Líffræðifélag Íslands - biologia.is
Líffræðiráðstefnan 2023
Höfundar / Authors: Stamatia-Maria Rapti (1), Zarko Urosevic (1), Erna Magnúsdóttir (1)
Starfsvettvangur / Affiliations: 1. Department of Anatomy and Biomedical Science, School of Health Sciences, University of Iceland.
Kynnir / Presenter: Erna Magnusdottir
Waldenström Macroglobulinemia (WM) is an incurable B-cell lymphoma with notable heterogeneity as cell phenotype ranges from B-cell to plasma cells.

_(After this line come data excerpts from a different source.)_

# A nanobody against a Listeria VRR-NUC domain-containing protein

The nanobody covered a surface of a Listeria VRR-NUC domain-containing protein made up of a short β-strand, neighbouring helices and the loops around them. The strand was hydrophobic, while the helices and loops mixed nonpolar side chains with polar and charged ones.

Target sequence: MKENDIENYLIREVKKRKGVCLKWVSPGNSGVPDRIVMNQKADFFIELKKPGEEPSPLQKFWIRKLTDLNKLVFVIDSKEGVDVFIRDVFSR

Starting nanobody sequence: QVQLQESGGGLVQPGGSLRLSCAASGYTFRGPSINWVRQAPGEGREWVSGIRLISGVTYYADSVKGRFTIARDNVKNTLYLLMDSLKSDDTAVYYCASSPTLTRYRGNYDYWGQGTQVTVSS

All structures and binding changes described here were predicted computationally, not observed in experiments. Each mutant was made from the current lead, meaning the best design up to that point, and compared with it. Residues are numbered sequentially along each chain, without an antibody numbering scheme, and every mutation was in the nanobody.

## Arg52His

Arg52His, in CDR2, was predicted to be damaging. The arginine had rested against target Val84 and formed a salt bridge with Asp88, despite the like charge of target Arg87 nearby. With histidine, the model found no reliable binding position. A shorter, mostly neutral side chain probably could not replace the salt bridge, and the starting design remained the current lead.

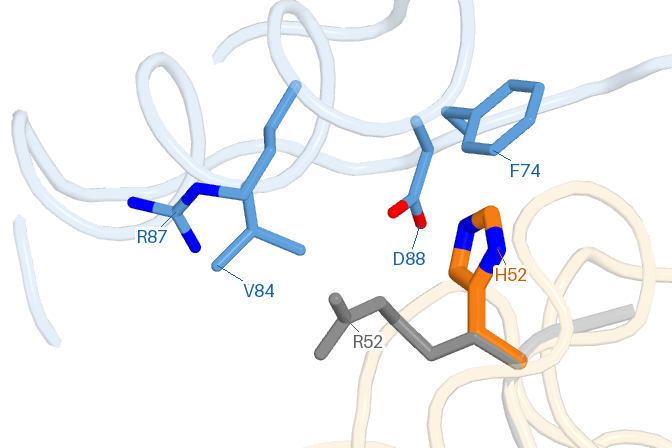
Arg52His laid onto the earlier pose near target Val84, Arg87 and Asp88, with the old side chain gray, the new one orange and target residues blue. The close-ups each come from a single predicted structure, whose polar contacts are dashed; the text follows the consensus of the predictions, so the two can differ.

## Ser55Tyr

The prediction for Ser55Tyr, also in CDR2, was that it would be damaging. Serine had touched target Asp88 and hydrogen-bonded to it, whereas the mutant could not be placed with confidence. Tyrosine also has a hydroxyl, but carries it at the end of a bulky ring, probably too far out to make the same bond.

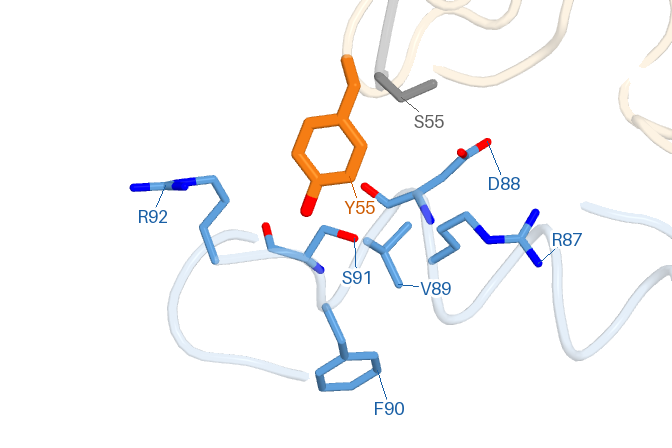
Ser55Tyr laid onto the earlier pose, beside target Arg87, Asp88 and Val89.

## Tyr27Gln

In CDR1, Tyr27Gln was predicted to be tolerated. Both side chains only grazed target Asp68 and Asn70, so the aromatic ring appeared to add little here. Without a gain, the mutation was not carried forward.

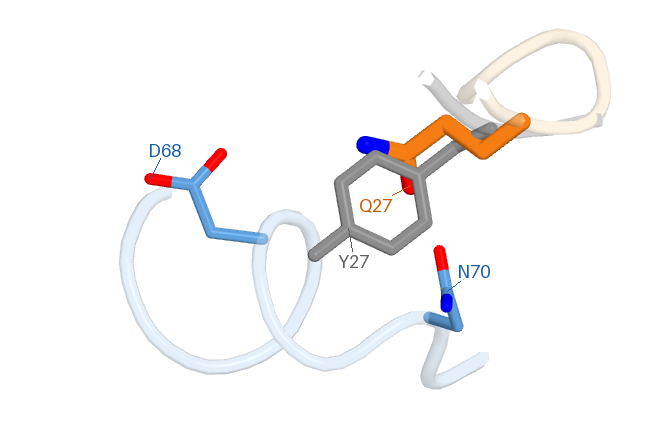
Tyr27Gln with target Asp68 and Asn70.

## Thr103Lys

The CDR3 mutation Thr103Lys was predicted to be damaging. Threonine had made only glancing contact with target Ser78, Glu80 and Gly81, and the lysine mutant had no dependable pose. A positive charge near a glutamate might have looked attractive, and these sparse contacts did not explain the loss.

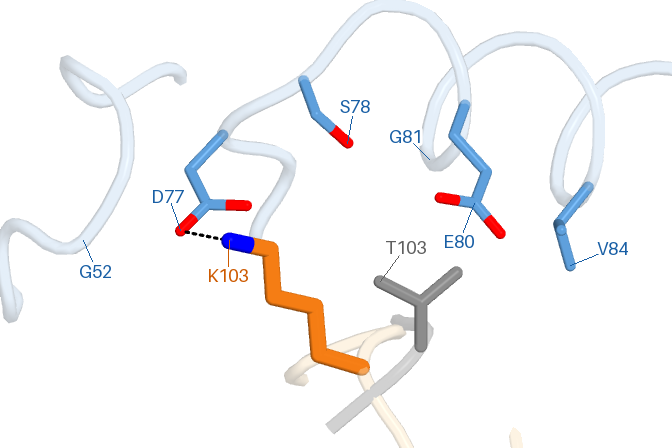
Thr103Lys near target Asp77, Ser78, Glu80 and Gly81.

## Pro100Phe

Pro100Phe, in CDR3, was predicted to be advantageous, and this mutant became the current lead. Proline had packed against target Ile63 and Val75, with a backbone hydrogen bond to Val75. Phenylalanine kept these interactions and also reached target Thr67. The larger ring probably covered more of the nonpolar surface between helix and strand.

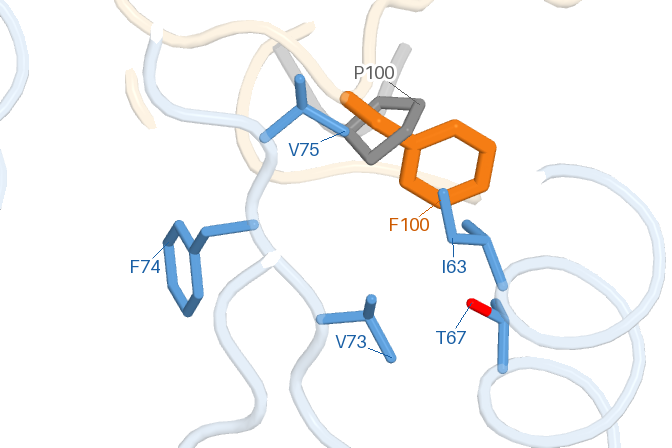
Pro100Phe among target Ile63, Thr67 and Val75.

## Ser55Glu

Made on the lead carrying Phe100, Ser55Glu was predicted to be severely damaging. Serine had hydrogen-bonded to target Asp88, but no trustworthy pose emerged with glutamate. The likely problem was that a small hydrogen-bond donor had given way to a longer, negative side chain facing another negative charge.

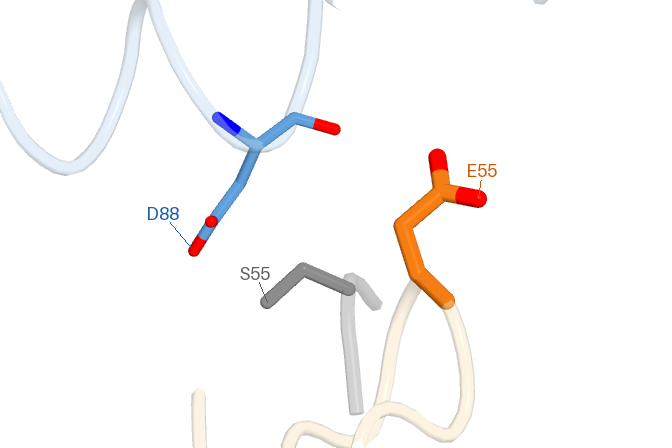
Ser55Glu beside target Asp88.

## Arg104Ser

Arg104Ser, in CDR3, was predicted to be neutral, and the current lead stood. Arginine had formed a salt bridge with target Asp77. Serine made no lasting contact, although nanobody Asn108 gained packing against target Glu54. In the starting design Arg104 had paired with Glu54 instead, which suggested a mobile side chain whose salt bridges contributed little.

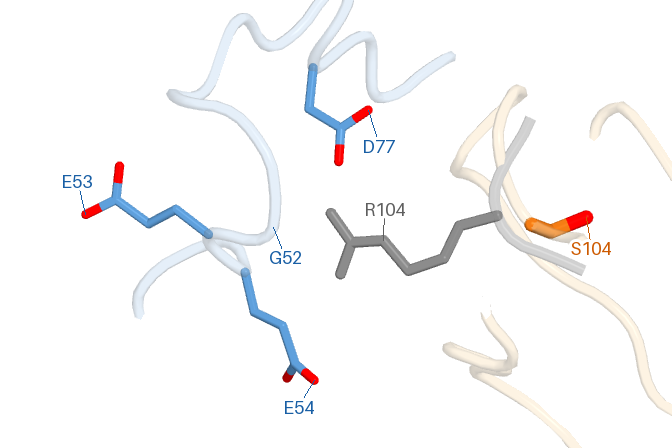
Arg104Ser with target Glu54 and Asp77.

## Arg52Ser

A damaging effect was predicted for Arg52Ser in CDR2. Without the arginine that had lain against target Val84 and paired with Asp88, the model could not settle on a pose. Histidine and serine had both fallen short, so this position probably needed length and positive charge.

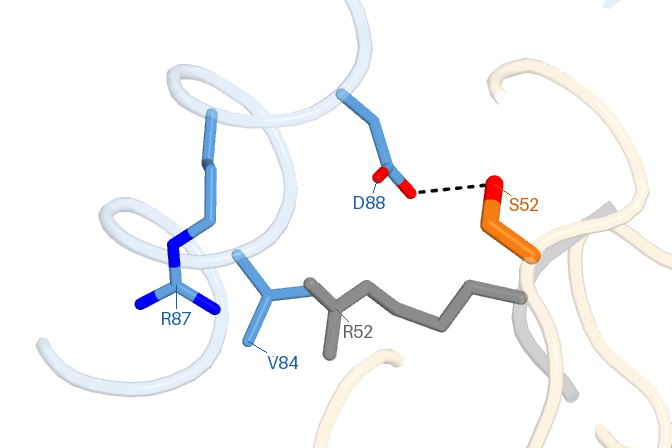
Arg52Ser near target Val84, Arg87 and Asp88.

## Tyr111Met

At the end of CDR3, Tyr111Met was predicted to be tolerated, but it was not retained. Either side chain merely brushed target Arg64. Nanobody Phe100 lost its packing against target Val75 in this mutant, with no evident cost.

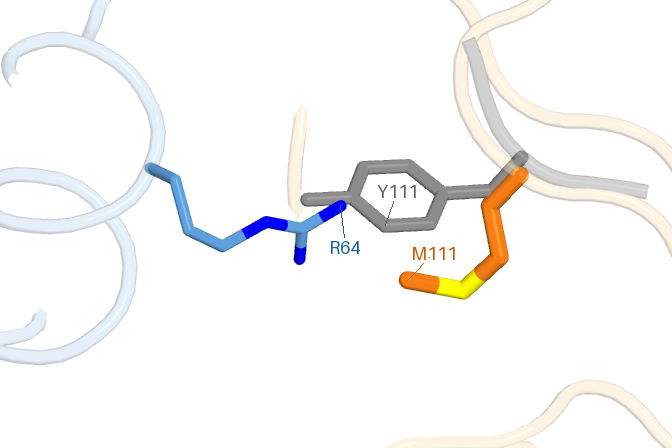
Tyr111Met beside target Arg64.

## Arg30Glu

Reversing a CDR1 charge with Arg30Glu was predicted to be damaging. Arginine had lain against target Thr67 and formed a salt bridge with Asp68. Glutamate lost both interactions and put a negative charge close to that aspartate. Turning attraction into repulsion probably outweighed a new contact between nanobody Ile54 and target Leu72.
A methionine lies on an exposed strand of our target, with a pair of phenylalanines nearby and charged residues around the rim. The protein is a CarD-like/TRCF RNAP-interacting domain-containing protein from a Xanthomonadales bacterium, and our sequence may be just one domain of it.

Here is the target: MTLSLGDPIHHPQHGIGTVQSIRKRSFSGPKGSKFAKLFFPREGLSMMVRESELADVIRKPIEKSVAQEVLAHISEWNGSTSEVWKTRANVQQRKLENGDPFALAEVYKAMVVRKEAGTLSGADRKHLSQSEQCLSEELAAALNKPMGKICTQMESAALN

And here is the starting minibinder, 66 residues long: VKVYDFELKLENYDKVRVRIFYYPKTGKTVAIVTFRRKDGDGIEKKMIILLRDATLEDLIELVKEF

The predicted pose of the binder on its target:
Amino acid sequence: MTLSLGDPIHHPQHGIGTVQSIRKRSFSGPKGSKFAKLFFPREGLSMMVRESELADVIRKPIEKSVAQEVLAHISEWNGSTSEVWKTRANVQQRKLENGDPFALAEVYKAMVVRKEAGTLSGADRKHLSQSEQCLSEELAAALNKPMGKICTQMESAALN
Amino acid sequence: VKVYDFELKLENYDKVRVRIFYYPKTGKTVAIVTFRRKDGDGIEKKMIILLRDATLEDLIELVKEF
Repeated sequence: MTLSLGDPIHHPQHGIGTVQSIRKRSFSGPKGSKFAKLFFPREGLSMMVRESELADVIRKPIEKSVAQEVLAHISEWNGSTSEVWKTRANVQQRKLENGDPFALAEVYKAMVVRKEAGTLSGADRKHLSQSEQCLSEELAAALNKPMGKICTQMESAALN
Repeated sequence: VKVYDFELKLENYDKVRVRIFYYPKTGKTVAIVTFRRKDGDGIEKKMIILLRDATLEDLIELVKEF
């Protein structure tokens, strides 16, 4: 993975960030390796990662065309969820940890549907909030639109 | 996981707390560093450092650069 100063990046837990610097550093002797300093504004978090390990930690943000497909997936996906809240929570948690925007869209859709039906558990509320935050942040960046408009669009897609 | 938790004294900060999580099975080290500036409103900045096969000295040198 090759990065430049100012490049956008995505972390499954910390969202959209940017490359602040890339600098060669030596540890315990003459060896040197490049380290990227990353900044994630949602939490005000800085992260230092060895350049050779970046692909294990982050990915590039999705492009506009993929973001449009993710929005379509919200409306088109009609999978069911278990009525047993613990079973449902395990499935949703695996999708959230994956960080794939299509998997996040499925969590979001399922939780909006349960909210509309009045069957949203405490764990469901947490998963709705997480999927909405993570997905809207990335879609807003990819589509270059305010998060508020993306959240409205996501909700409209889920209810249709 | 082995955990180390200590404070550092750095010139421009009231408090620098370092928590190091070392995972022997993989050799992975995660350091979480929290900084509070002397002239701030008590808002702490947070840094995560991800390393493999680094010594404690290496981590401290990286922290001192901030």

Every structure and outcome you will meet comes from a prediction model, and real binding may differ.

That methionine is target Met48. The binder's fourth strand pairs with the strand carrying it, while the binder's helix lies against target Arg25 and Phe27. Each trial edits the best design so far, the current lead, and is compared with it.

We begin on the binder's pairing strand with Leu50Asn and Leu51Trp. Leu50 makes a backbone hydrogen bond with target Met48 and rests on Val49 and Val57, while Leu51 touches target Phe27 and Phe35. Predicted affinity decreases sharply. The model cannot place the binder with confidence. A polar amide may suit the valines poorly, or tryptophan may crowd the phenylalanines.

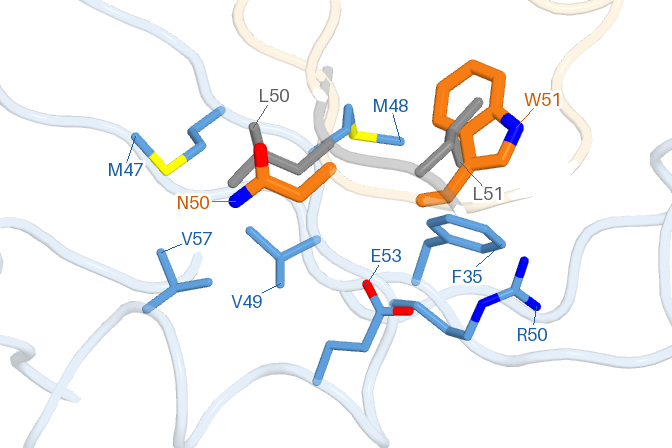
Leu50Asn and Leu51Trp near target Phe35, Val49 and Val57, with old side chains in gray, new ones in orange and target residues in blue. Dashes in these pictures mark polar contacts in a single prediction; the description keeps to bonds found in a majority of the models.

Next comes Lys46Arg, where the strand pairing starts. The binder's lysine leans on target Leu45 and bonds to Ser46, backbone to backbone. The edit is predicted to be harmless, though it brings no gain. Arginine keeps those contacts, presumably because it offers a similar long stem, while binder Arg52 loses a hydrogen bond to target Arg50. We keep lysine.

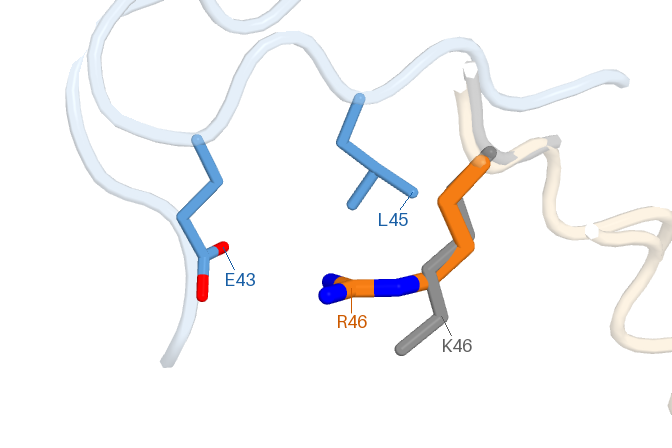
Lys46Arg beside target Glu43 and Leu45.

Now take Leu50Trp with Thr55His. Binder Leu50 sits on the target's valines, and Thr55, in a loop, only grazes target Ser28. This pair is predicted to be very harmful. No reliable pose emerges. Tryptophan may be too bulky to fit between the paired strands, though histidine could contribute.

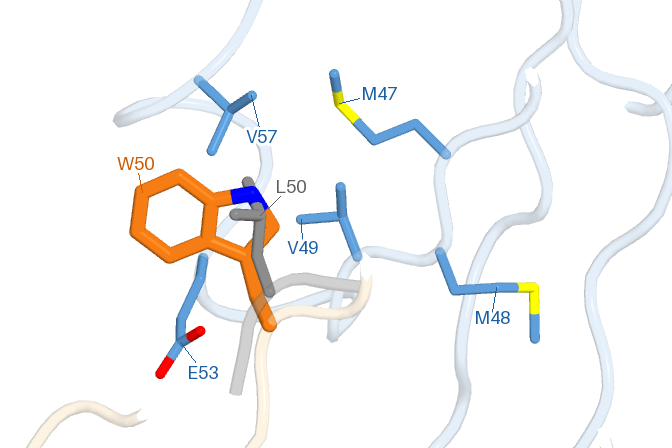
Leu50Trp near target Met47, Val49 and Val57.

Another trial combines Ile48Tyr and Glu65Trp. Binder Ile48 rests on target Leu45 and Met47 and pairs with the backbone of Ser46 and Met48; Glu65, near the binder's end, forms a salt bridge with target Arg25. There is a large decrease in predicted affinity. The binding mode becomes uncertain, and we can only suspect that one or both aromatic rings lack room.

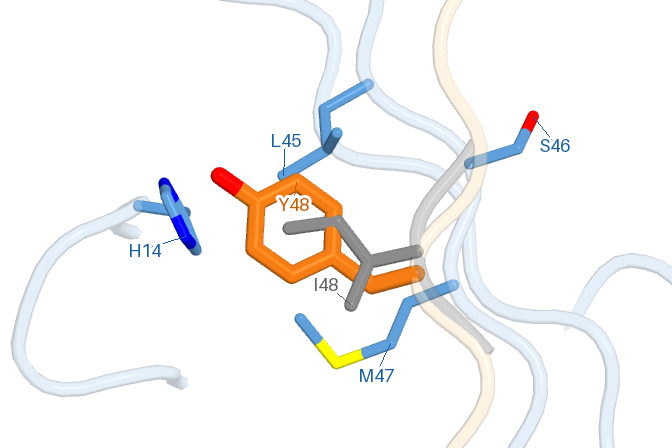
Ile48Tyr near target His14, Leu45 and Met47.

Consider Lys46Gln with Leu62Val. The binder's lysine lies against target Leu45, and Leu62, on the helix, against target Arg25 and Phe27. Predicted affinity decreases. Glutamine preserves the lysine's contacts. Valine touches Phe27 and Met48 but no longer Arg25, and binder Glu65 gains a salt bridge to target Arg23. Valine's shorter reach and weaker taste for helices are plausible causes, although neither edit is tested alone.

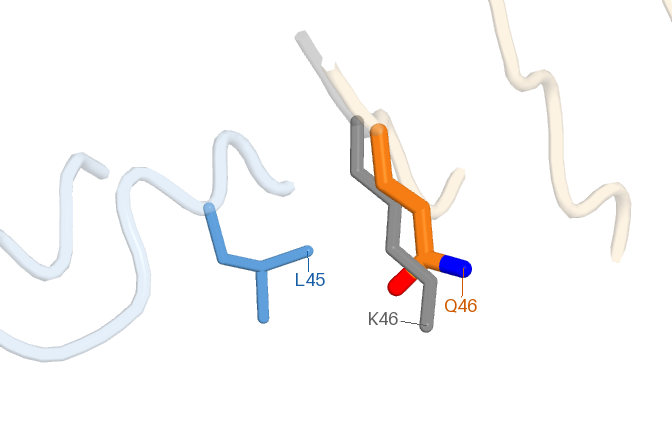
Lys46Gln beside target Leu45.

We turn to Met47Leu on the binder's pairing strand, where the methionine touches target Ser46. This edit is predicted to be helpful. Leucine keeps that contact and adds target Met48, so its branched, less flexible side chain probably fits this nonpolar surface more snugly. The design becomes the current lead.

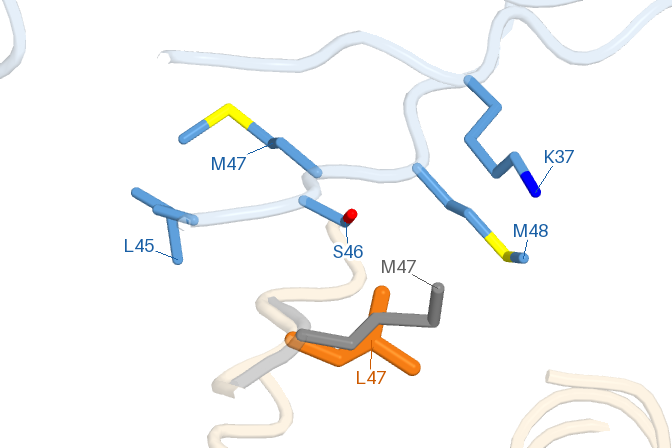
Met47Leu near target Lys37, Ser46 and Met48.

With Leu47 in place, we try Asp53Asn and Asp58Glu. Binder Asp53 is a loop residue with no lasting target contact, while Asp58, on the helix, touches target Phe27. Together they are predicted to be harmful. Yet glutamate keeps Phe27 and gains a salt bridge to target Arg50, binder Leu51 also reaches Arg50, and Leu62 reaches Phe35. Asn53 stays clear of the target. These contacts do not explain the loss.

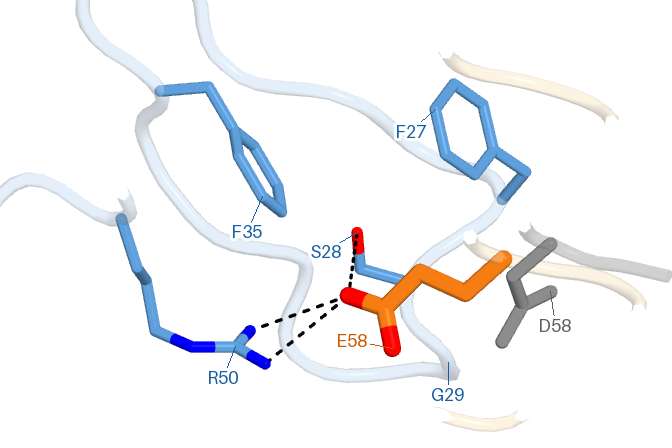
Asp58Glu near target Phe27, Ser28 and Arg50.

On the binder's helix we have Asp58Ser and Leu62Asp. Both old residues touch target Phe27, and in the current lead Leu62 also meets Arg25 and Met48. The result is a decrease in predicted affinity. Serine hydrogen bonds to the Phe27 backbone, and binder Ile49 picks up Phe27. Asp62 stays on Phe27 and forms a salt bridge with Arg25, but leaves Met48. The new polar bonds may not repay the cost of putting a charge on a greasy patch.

Further, BLIMP1 is a well-established transcription factor crucial for the plasma cell differentiation program.
To investigate BLIMP1's role in WM, we use the RPCI-WM1 cell line, which has been engineered to knockdown (KD) the endogenous BLIMP1 with a doxycycline-induced microRNA. The KD cell line was further engineered to rescue and overexpress BLIMP1 with a lentivirally delivered exogenous expression of a Destabilization Domain EGFP-BLIMP1. The exogenous protein is continuously degraded unless in the presence of Shield-1 molecule, which protects the protein from degradation.
Our experiments show that induced KD of BLIMP1 leads to increased double-strand breaks, and on day 6 there all dead. To elucidate the impact of different BLIMP1 levels on cell cycle and cell death, we use EdU, a thymidine analog incorporated into newly synthesized DNA during replication. Our experiments show that 48hr induction of the BLIMP1 KD cell line, 62%±3.6 of the cells are in G1 and 20%±1.5 are apoptotic versus 54%±2.5 and 5.9%±0.1 respectively in control cells. In contrast, when we overexpress BLIMP1, 42.5%±5 of cells are in the S-phase versus 29%±2.6 in the control.
We aim to examine BLIMP1 levels across the cell cycle and validate our hypothesis that increased BLIMP1 expression enhances proliferation and cell survival in other WM cell lines.